Just a couple of quick things for you, as I’ve got a backlog of things I’d like to tell you all about but they’re building up and I never have enough time to blog as it is!

Those of you that read my last blog about Chris Anderson may know of his seminal work “The Long Tail” – the business model of supplying niche products, rather than targeting the obvious products that sell in huge amounts* – which, while really just a re-explaining of already-understood concepts within business practice, has described how a lot of people are making money off the back of the internet.

Anyway, I digress. Kevin Kelly‘s latest blog argues that as a musician/artist/whatever that The Long Tail makes life difficult, but that if you’re clever you only need 1000 “true fans” to make a living. It’s a really interesting read for anyone wondering if they’ll be able to survive in the creative industries. It all kind of depends on your definition of a “true fans”, and whether an artist can generate enough “product” to in turn generate enough sales to keep those particular fans spending on you. It’s easy enough to get 1000 “friends” on Myspace, but as a singer-songwriter who’s only just releasing his first album, would you be able to create box-sets, DVDs and online subscriptions? Or would albums, singles and t-shirts be enough. It’s a question that each individual needs to answer themselves, but I think it’s a very important one to ask. Read the article and get thinking. It should give you a much better understanding of what exactly you have to do to live off your passion.

Also, if you’ve ever worked for, or been involved with a major label you should check out this article from FT.com. It starkly lays out how the music industry as we know it is changing (as highlighted in my last entry), and A+R men are under massive pressure to deliver the goods with a fraction of the budget. As I’ve told many of my clients and friends over the last few years – even if you get signed by a major, the chances of being unceremoniously dropped like a hot potato within a year or two are huge. To the label you are a gamble, and until you go platinum your costs will be subsidised by the likes of U2, Coldplay and the like. And until you make up, as in EMI’s case, one of the just 3 percent of artists that generate a profit (yep, only three percent!) then you’ll be a liability and prime for the chop.

So maybe it’s time to work on those 1000 “true fans” yourself and cut out the desire to sign to an unweildy and outdated major…

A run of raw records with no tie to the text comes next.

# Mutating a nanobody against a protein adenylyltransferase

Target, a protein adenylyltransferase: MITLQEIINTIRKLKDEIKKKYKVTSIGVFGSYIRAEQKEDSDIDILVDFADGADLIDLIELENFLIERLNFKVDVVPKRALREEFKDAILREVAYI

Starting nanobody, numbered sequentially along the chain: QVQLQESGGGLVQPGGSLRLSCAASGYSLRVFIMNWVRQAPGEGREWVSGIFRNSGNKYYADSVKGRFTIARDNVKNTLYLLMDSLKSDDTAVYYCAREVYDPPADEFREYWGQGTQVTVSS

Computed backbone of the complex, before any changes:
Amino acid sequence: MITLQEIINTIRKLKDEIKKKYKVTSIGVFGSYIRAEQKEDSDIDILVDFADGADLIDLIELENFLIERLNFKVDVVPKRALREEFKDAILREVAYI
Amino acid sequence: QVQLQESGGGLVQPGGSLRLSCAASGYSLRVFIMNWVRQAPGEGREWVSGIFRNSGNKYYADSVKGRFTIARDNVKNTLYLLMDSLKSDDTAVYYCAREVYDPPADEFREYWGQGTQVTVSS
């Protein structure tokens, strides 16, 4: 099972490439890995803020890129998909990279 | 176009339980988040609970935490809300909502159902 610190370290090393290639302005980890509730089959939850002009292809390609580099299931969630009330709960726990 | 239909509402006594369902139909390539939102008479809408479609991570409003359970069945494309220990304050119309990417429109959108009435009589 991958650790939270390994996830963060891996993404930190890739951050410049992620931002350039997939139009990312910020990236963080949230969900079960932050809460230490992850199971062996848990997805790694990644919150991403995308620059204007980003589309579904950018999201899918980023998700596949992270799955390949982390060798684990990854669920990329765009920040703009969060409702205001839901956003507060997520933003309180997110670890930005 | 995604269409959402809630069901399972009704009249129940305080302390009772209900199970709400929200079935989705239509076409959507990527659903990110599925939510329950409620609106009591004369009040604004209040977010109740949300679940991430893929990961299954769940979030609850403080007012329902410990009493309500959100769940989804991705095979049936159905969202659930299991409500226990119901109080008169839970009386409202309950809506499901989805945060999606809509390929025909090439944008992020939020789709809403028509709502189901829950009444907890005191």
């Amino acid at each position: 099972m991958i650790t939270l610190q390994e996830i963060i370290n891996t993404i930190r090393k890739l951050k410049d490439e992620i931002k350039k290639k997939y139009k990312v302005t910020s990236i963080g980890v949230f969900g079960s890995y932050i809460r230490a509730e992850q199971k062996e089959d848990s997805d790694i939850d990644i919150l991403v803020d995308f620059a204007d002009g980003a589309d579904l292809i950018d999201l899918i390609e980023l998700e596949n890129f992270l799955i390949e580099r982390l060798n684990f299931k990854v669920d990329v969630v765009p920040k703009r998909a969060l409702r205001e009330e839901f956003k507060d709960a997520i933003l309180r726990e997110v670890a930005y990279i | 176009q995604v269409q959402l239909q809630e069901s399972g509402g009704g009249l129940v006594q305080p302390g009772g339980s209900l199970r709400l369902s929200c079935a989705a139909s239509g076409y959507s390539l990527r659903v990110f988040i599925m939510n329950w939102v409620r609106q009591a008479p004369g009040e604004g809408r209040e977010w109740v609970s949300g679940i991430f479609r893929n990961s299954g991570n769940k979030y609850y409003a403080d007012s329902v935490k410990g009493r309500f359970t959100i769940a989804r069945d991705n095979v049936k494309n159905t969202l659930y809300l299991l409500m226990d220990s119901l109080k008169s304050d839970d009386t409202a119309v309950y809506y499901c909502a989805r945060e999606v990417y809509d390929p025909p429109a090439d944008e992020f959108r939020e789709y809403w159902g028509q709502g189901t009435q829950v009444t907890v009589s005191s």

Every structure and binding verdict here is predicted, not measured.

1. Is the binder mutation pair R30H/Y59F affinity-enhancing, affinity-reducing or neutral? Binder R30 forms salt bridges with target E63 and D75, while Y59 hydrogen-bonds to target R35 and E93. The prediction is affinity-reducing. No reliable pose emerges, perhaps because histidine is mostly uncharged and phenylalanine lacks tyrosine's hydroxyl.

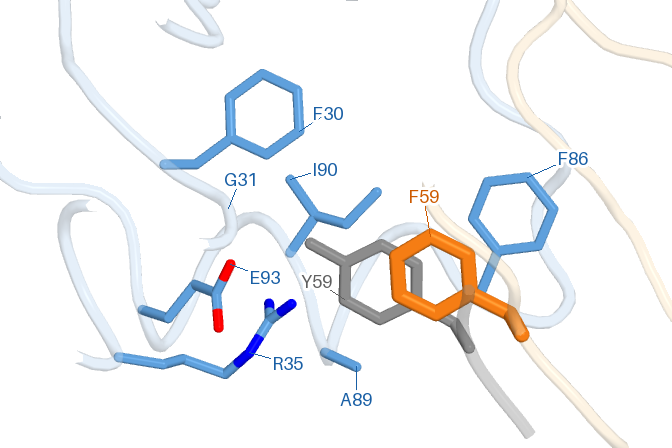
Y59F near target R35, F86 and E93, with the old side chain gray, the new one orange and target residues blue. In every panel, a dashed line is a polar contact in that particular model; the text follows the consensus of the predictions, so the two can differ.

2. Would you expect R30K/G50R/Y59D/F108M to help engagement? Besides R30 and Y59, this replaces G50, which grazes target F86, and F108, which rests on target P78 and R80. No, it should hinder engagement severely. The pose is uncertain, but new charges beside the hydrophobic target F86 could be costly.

* This is a gross simplification, but if you know anything about marketing you’ll be able to relate to it as a different aspect of the Pareto Principle. I’ve actually just found a better description from The Long Tail website that reads: “The theory of the Long Tail is that our culture and economy is increasingly shifting away from a focus on a relatively small number of “hits” (mainstream products and markets) at the head of the demand curve and toward a huge number of niches in the tail. As the costs of production and distribution fall, especially online, there is now less need to lump products and consumers into one-size-fits-all containers. In an era without the constraints of physical shelf space and other bottlenecks of distribution, narrowly-targeted goods and services can be as economically attractive as mainstream fare.”